Welcome aboard. Don’t know if it is a good idea or not but you would probably run the resale value way down since it would be such a unique vessel. There would be a very limited market for it I think.
 
I don't really care about resale value and thanks for the welcome Comodave. Been lurking for a while and finally pulled the trigger on buying a boat for Fl / GoM cruising in general. HTurner, I looked there and then discovered evwest.com for the motor and batteries.
 
you are asking for trouble and spending much more than you think. replace with same engines is best bet.
 
If boating is your hobby , why become a Beta tester on your own dime?
 
I was just wondering what everyone else though about the idea if it was good, bad or just different for regional florida cruising, maybe just maybe if the stars align getting to the Bahamas and or the Keys.


Dunno if good or not, but...

Might be useful to compare against just repowering with new gas engines. (or rebuilt, re-man, etc.) That could mean carbureted or injected, mechanical or electronic, whatever your wallet prefers. Might mean being able to keep existing gears, shafts, props, etc.

-Chris
 
There are a couple of Greenline (diesel-electric hybrid) boat owners on this forum. I would try and get some input from them based on their experience. I believe one is in the process of repowering, due to an unrelated issue but is forgoing the hybrid functionality due to the electric motor not handling strong currents well and he was in the South Florida area.
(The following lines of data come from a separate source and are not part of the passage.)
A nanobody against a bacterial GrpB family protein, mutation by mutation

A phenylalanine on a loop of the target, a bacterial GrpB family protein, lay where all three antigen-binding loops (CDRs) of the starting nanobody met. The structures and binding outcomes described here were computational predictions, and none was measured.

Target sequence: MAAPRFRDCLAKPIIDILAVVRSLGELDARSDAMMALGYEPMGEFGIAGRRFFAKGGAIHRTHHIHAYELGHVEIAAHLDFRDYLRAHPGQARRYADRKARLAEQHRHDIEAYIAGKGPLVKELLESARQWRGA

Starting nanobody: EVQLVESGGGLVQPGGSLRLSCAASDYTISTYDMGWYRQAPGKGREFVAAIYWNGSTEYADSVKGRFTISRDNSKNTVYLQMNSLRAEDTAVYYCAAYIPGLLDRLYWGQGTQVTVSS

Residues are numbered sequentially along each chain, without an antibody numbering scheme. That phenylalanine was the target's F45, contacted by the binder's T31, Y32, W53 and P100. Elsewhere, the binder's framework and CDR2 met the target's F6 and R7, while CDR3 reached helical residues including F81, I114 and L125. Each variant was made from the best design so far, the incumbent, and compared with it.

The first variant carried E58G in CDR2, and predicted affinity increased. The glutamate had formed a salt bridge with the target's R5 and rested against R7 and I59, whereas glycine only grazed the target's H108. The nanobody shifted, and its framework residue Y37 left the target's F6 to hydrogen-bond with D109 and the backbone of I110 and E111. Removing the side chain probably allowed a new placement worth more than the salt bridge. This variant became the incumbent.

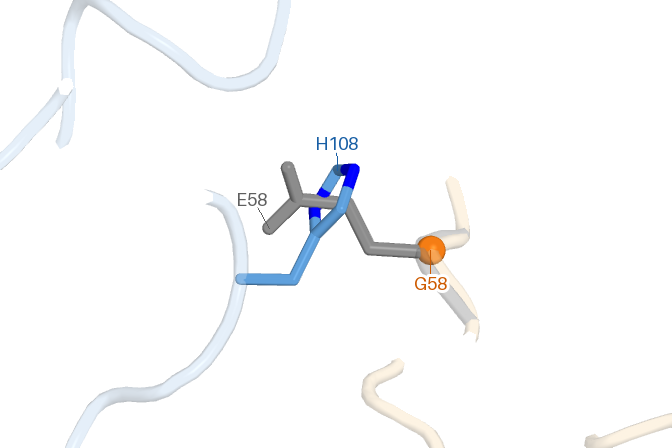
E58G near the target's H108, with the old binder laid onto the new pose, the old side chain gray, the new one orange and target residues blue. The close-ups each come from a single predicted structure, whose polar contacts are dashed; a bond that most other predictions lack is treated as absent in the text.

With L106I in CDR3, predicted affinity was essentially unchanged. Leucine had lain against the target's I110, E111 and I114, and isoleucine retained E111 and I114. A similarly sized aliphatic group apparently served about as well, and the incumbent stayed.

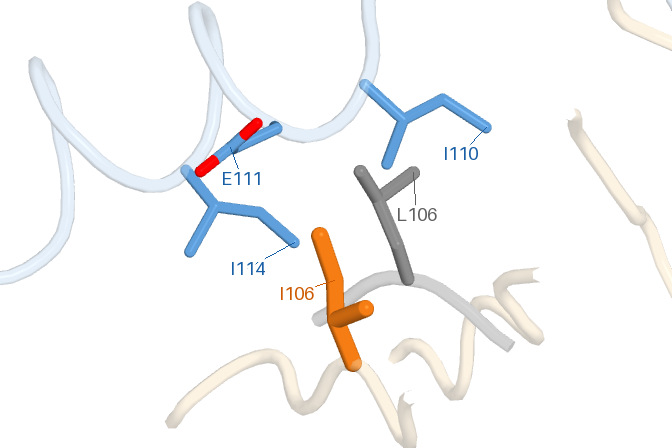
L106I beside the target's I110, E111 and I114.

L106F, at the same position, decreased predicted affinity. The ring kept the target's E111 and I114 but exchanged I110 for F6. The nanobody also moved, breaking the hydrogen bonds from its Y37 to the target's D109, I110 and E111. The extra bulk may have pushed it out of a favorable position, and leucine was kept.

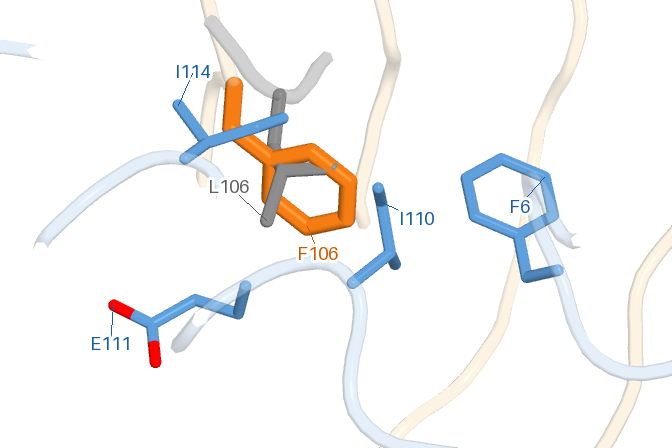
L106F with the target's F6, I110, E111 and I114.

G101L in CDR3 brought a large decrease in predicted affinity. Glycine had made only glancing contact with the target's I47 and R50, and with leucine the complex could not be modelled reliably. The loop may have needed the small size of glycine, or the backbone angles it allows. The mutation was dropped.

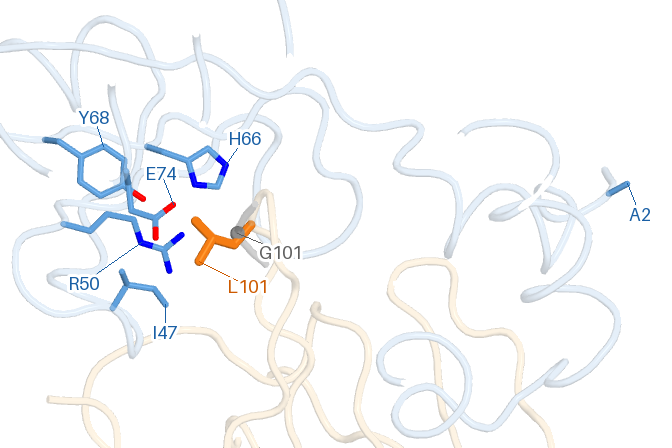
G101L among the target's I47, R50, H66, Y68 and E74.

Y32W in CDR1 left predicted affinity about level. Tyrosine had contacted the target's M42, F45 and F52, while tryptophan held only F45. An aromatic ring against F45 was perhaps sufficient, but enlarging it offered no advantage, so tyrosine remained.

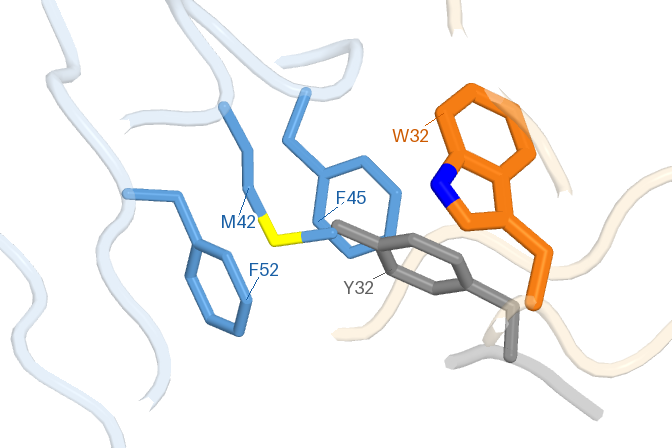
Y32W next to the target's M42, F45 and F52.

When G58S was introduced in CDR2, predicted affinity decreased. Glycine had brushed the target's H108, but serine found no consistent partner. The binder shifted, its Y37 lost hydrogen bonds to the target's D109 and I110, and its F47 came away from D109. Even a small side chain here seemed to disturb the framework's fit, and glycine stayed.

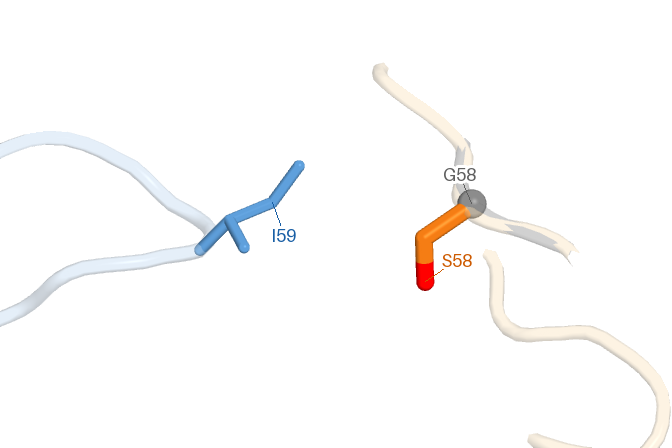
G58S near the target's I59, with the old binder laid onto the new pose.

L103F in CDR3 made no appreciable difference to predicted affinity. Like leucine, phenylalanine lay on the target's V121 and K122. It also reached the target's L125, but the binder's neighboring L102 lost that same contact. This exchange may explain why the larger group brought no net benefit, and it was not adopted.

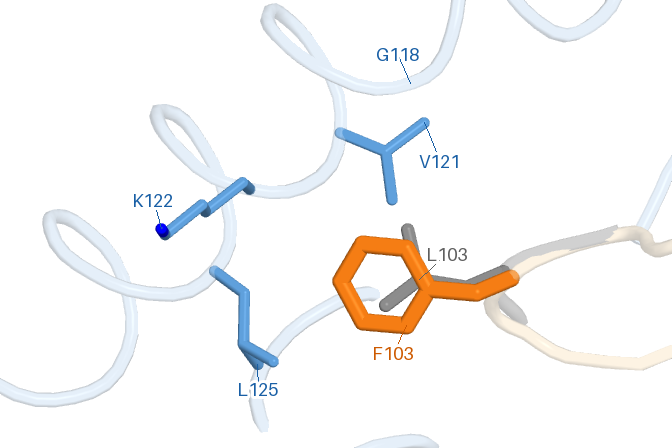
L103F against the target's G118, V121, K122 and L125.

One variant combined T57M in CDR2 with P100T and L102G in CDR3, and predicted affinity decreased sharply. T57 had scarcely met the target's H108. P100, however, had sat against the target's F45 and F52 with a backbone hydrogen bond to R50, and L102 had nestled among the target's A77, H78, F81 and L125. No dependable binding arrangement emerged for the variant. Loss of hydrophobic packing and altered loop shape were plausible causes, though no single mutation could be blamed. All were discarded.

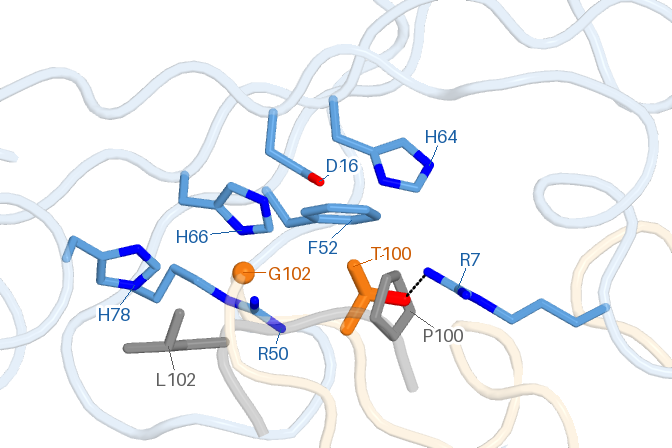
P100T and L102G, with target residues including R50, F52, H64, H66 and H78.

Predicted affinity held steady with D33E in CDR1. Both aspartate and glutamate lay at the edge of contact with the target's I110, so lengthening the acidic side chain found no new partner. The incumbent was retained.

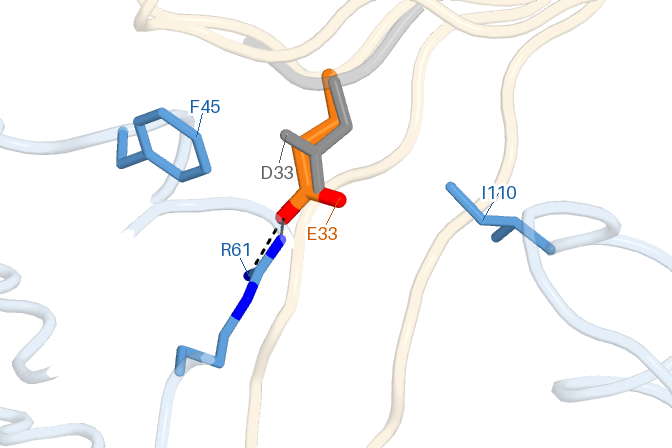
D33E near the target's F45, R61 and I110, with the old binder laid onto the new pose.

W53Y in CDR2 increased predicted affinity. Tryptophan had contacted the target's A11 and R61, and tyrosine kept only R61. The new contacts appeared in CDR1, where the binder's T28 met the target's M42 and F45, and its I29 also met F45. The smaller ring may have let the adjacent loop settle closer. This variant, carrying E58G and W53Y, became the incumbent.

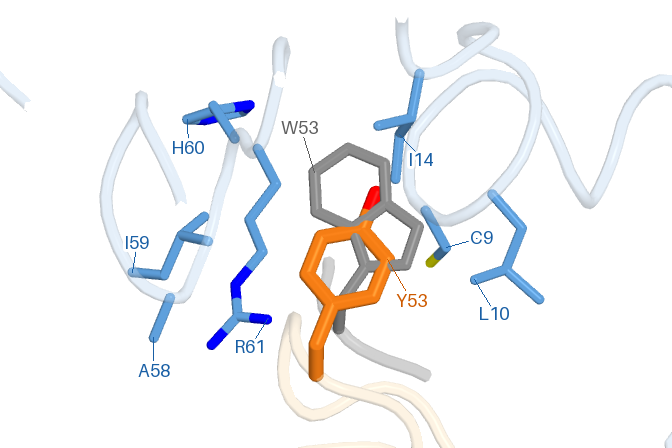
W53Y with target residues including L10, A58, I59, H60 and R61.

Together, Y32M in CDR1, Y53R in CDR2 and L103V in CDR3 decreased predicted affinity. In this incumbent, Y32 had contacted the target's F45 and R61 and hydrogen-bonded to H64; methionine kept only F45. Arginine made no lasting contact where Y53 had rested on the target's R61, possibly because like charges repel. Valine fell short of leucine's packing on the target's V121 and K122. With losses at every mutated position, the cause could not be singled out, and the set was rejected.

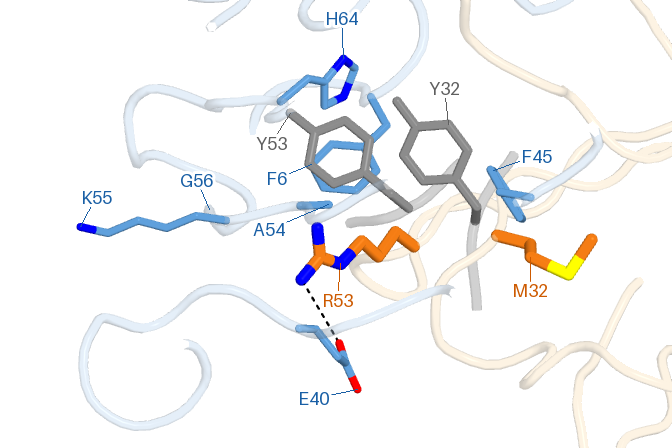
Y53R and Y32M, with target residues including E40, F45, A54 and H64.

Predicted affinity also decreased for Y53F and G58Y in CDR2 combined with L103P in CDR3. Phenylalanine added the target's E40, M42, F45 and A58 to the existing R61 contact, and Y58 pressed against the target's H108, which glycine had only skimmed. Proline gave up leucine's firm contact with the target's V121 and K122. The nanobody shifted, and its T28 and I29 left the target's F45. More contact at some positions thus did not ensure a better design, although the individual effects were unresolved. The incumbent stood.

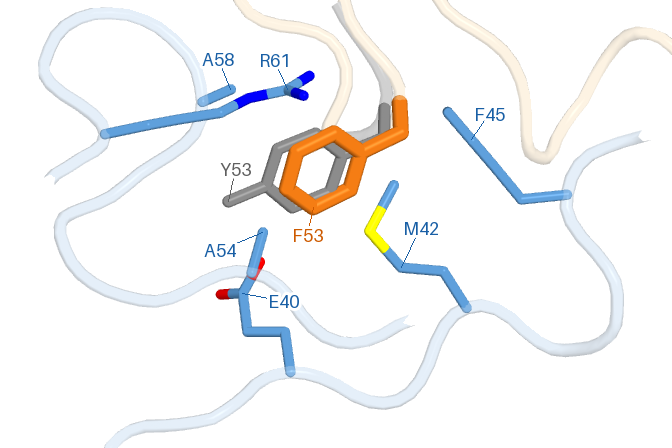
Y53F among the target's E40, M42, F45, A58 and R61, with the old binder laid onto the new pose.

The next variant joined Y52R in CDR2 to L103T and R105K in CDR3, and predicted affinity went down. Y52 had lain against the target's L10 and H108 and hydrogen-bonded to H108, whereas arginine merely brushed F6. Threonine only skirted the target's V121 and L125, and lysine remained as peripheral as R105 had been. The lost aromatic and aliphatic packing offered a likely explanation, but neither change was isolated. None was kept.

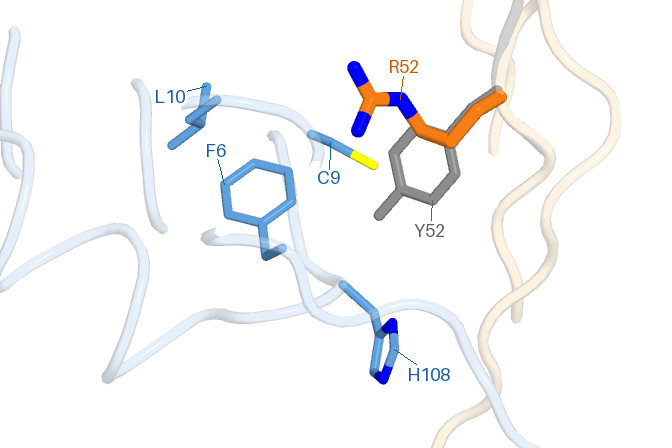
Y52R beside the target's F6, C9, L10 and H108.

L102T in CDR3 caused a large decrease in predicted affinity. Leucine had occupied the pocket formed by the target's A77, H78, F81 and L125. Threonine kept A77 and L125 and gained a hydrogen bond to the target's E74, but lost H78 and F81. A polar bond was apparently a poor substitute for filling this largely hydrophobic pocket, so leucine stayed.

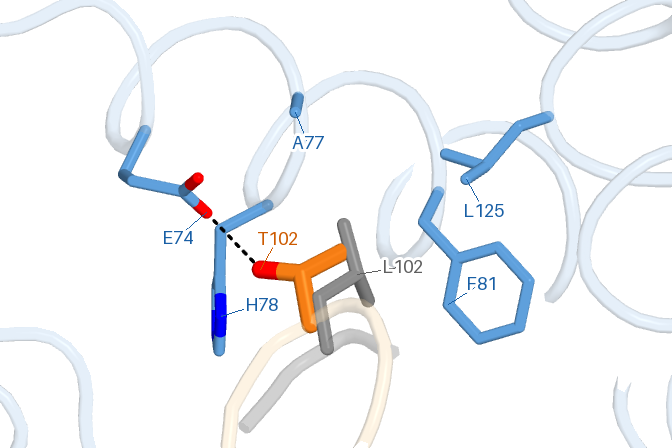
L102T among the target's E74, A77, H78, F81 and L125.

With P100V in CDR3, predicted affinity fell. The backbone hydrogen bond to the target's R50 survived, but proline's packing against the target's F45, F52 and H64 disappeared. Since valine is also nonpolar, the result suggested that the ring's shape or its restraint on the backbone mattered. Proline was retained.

Good luck to whatever path you choose but I would recommend finding another boat that already has diesels. I looked at a Luhrs 3400 motor yacht this spring that had been repowered with Yanmar 315's. It must have been an expensive endeavor but the boat was for sale for only $40k.
 
Just keep in mind that the 50 KW battery pack has approximately the same energy content as 5 quarts of diesel (or 6 quarts of gas). The 6.5 KW genset produces about 9 hp in electricity. If you are headed for Bahamas you better also add a sailing rig.
 
With two motors, he can run one will the other is in regen mode.
 
It smells bad to me.
What happens when your batteries are dead, on a lee shore, overcast and no wind?
Your engines are as much emergency equipment as propulsion. It's cheaper and easier to rebuild your gas engines than come back from being dead.
You can buy a 454 short block for $2000 on ebay and elsewhere.